Em que localidades do país atua o projeto?

O projeto iniciou-se em parceria com a Associação de Produtores Florestais de Coruche e Concelhos Limítrofes (APFC), coincidente com a maior mancha de sobreiro do mundo.

A primeira empresa a apoiar o Green Heart of Cork foi a Coca-Cola, em 2011, e, desde então, várias outras têm demonstrado o compromisso com este projeto. O Grupo Jerónimo Martins, que mantém a sua participação desde 2014, tem contribuído para uma maior estabilidade de angariação e, consequentemente, maior compensação aos produtores agroflorestais do montado de sobro que integram a APFC.

Mais recentemente, em 2020, o projeto expandiu a sua área de atuação ao Vale do Sado, com a entrada de novos parceiros no projeto, a Reckitt, através da marca Botanica by Air Wick, e a Associação de Produtores Florestais do Vale do Sado (ANSUB). Numa lógica semelhante ao formato do projeto em Coruche, mas para pagar serviços dos ecossistemas diferentes, com foco na preservação da biodiversidade da região.

Qual é a sua dimensão atual?

Nos primeiros anos, este projeto pioneiro teve um crescimento lento, justificado precisamente pelo facto de este ser um conceito novo para investidores e comunidades. Com a sustentabilidade ambiental na ordem do dia, nos últimos anos, tem sido possível captar o interesse de mais empresas, ampliando a área de ação do projeto.

Desde 2017, tem sido alcançada uma maior estabilidade e, no total, o projeto angariou 135 mil euros para premiar os produtores agroflorestais comprometidos com as melhores práticas de gestão florestal responsável de acordo com o normativo do FSC®, e que nas suas propriedades têm altos valores de conservação ou áreas de conservação importantes para os serviços que as empresas querem remunerar.

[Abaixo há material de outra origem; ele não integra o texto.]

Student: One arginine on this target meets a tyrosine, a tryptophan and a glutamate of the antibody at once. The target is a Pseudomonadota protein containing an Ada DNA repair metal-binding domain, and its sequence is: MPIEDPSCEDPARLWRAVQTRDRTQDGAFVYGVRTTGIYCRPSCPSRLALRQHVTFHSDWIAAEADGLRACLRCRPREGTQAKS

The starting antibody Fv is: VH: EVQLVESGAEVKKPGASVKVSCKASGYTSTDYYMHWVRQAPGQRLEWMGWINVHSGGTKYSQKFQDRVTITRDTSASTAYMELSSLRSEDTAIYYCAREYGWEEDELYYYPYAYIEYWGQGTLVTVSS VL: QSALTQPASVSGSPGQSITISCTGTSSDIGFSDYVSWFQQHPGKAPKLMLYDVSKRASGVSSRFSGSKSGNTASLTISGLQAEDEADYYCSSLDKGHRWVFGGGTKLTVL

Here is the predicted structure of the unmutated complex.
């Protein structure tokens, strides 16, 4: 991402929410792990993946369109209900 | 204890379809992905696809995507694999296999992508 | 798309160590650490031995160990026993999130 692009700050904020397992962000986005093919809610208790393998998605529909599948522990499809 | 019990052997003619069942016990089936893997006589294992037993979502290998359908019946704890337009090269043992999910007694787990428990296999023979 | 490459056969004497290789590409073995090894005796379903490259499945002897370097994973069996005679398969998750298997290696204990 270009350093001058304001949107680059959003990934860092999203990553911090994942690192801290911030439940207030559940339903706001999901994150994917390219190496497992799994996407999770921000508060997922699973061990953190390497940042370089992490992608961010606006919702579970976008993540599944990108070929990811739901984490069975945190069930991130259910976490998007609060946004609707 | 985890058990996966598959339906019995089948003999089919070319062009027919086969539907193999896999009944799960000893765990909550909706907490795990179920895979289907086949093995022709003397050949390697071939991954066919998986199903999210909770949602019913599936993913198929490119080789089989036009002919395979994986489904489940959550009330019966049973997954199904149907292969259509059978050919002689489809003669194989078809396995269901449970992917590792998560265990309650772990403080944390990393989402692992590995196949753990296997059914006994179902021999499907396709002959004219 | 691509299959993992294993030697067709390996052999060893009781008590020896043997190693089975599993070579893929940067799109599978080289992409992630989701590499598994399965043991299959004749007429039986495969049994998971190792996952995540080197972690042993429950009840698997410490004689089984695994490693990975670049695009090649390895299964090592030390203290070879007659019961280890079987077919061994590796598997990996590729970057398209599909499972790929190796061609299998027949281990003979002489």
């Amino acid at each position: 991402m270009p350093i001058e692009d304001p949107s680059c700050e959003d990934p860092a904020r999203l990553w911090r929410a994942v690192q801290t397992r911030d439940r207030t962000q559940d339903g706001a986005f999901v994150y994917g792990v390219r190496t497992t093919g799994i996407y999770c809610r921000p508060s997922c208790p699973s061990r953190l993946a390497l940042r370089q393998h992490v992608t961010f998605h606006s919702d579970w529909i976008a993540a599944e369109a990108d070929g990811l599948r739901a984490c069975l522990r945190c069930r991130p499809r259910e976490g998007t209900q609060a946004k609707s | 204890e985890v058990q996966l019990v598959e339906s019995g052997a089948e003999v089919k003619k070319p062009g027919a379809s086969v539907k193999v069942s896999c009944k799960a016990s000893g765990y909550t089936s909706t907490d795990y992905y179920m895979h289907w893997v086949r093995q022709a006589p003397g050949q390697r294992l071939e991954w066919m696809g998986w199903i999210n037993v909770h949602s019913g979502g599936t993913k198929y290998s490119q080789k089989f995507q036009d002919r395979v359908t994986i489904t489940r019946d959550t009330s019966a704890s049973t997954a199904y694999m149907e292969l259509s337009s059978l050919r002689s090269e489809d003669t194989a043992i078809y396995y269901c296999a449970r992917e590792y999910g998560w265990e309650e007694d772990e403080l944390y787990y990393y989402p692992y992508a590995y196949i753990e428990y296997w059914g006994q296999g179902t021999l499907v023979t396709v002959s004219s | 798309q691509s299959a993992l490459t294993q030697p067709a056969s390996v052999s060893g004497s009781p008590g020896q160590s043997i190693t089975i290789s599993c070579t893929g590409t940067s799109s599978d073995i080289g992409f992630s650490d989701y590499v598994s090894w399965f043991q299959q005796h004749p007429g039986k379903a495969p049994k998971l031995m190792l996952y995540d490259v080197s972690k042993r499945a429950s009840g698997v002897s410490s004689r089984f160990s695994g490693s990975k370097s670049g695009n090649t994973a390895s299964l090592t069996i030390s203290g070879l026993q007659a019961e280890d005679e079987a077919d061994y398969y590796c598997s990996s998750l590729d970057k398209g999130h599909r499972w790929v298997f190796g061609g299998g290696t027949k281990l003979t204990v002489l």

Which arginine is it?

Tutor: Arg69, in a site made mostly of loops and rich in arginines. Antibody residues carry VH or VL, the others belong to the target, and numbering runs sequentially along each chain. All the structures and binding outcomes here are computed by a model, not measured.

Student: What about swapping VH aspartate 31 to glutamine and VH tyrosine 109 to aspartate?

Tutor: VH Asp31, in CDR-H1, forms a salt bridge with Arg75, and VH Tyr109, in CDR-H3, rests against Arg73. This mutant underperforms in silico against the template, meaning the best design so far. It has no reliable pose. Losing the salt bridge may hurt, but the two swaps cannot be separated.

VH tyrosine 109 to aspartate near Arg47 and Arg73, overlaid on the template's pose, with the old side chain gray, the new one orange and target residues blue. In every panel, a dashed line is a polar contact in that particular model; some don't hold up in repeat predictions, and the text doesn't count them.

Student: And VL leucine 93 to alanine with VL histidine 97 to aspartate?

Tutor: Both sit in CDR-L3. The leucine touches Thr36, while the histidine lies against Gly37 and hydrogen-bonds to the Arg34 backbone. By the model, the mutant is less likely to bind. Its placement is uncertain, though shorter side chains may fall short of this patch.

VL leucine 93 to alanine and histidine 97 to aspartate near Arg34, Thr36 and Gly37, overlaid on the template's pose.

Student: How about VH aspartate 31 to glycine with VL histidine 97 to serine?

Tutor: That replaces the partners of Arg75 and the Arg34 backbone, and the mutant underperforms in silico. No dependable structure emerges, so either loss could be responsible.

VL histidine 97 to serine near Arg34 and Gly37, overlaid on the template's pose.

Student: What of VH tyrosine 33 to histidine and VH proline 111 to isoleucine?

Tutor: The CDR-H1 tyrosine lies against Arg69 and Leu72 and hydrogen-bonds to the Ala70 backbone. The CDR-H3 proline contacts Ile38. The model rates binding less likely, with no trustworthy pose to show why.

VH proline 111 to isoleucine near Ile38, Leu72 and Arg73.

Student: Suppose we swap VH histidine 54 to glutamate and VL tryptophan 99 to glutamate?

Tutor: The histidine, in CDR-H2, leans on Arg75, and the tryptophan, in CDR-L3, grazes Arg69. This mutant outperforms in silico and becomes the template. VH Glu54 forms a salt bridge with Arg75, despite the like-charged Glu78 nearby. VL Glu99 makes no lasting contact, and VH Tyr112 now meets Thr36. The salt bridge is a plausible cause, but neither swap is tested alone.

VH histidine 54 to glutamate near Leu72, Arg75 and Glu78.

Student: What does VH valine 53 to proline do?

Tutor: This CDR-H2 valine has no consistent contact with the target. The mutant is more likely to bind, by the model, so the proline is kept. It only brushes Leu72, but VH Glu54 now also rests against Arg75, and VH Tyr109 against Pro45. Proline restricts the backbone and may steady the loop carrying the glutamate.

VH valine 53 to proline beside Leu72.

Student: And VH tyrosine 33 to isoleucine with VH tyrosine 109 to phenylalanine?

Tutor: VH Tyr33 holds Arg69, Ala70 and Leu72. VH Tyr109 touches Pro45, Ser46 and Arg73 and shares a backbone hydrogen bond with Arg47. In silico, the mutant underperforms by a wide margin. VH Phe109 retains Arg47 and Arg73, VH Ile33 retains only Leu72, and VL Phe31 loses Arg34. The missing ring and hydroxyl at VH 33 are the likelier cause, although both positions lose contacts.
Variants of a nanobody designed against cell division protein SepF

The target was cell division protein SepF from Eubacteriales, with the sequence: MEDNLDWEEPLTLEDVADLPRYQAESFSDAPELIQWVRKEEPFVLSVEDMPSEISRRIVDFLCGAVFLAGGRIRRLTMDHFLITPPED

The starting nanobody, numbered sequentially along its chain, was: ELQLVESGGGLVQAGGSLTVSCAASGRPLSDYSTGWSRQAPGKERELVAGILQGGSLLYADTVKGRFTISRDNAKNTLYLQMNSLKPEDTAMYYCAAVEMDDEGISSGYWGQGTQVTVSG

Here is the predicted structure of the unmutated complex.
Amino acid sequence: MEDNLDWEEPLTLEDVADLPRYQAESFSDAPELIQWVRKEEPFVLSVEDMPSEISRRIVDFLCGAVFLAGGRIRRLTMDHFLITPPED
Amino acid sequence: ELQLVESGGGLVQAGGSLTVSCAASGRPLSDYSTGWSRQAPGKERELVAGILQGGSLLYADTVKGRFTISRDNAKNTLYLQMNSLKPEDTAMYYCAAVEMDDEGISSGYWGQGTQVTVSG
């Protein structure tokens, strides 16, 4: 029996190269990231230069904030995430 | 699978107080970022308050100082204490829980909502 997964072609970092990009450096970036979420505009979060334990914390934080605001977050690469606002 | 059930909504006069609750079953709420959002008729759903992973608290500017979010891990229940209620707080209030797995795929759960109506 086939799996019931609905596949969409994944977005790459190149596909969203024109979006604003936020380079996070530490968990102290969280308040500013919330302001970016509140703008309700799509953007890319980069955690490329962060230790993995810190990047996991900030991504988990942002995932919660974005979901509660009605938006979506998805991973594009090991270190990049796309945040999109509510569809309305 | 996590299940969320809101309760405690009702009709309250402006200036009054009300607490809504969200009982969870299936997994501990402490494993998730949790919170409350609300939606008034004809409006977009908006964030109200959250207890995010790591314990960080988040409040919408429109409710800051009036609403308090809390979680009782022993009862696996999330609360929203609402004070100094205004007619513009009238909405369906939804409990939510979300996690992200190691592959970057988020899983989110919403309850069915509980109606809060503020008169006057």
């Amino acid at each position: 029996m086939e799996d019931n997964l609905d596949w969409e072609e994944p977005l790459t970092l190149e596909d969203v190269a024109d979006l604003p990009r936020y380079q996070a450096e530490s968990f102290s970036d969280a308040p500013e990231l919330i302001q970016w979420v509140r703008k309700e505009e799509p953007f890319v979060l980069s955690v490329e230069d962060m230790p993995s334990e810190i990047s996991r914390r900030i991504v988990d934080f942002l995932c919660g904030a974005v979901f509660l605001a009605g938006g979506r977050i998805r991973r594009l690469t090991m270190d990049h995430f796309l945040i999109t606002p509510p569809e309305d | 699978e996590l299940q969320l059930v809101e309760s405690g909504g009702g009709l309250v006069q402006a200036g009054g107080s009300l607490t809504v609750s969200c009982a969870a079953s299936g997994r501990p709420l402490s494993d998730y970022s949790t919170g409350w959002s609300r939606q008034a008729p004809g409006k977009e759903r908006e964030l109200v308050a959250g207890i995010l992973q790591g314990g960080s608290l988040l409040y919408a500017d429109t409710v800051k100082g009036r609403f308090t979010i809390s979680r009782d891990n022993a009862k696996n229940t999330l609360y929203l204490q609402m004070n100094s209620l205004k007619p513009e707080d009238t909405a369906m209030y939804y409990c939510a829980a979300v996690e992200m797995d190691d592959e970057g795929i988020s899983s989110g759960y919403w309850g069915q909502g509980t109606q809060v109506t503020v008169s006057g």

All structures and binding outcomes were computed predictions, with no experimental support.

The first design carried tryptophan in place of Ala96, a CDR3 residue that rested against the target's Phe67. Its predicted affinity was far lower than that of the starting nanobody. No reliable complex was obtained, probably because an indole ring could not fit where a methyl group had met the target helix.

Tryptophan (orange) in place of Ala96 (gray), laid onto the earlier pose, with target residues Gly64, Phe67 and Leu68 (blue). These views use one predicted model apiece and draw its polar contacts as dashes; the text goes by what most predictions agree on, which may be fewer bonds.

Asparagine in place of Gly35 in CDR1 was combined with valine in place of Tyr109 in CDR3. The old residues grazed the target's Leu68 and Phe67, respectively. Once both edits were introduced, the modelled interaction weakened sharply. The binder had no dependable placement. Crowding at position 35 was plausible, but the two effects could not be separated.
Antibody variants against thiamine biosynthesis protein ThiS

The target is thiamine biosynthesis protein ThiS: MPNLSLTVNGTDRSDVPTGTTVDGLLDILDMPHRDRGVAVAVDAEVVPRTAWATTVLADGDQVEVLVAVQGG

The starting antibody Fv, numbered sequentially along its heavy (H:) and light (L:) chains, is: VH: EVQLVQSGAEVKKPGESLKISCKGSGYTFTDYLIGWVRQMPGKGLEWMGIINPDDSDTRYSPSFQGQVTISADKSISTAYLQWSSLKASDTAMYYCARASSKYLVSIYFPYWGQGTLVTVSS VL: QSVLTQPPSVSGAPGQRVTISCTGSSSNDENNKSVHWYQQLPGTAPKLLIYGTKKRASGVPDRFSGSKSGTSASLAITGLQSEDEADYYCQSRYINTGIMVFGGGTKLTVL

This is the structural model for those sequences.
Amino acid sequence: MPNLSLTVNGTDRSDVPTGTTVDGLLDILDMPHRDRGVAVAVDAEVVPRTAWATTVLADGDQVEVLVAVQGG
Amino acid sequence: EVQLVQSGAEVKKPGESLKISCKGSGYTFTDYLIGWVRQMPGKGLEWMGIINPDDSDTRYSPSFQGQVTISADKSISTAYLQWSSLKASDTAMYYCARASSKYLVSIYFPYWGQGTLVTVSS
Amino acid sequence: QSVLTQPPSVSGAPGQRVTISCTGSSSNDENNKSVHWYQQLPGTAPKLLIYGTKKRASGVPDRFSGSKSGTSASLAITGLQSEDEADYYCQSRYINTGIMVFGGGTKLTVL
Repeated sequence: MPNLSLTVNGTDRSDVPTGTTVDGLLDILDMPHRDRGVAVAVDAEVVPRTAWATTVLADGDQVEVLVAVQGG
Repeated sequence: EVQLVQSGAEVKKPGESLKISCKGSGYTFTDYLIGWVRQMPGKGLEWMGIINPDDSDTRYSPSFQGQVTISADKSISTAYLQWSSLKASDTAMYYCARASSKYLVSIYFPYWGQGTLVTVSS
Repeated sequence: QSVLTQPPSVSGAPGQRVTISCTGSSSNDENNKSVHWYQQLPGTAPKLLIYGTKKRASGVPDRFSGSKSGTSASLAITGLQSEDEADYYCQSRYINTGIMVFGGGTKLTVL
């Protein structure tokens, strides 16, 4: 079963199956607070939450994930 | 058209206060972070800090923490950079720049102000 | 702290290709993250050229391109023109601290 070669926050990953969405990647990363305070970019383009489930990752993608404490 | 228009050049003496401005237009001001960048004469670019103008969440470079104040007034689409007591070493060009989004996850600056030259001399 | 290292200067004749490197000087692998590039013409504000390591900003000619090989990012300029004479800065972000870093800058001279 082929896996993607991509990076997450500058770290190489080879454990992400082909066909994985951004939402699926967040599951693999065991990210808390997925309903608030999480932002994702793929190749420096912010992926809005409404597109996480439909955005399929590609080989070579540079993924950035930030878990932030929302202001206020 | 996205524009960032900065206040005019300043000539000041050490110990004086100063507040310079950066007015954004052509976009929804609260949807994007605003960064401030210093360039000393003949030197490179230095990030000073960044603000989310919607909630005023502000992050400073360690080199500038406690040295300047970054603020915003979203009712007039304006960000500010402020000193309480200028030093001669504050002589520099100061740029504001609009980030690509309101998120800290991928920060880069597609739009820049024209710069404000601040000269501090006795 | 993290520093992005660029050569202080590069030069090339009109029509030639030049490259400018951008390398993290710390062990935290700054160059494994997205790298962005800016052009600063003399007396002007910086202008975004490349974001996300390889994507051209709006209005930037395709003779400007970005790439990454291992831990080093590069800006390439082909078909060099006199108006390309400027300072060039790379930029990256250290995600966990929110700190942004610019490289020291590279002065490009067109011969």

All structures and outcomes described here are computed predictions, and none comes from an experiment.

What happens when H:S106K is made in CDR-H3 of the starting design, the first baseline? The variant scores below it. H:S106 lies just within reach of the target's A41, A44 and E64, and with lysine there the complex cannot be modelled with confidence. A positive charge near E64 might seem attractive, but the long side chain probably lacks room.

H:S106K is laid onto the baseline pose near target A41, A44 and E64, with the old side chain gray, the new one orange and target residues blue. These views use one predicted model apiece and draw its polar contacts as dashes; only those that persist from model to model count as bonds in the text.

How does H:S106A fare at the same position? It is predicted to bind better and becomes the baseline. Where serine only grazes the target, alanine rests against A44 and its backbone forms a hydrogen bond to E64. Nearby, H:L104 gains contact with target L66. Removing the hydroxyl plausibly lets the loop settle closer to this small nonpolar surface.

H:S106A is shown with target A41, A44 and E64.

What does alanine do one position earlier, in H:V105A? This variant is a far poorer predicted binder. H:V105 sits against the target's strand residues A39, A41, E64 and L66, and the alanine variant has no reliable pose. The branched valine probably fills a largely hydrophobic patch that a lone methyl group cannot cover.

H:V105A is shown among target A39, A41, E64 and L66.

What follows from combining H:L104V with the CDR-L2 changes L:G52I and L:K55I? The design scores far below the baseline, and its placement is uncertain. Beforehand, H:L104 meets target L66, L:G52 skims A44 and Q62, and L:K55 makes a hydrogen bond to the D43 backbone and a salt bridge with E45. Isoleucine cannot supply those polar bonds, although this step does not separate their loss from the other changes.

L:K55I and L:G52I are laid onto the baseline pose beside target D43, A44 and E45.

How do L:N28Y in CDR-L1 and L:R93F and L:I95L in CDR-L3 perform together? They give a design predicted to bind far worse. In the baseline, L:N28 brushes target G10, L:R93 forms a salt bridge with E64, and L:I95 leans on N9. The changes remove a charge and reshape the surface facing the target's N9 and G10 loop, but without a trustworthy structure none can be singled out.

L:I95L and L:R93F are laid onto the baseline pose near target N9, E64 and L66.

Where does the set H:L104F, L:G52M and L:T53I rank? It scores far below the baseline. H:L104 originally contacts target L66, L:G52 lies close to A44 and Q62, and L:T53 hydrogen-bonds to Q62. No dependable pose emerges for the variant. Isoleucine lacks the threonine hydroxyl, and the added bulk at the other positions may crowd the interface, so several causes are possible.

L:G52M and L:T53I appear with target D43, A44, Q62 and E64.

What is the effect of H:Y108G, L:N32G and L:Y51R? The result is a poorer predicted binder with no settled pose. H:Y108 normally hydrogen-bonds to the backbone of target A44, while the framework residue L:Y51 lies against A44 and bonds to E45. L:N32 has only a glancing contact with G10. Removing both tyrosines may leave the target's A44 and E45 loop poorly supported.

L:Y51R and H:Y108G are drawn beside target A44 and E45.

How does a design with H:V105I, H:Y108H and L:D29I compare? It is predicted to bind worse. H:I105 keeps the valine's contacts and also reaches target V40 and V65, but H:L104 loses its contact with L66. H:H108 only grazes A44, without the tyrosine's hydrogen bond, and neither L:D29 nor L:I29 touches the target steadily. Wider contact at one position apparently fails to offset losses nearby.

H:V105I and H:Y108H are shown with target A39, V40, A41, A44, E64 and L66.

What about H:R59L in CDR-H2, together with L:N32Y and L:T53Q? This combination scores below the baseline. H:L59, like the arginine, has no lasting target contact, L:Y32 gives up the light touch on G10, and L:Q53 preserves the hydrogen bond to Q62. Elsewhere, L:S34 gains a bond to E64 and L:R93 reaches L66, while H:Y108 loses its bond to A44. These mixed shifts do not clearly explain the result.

Quais são as principais vantagens do Green Heart of Cork para o país?

O Green Heart of Cork cria um valor adicional para os proprietários e para as comunidades em áreas que normalmente são um custo para os proprietários, pois têm que as gerir e, na sua maioria, não podem ser exploradas comercialmente. Com este projeto, criou-se mais uma fonte de rendimento e, ao mesmo tempo, um incentivo para aumentar as áreas de conservação. Por outro lado, as empresas têm uma oportunidade única para reduzir a sua pegada, aumentar a sua reputação e associar-se a um projeto inovador.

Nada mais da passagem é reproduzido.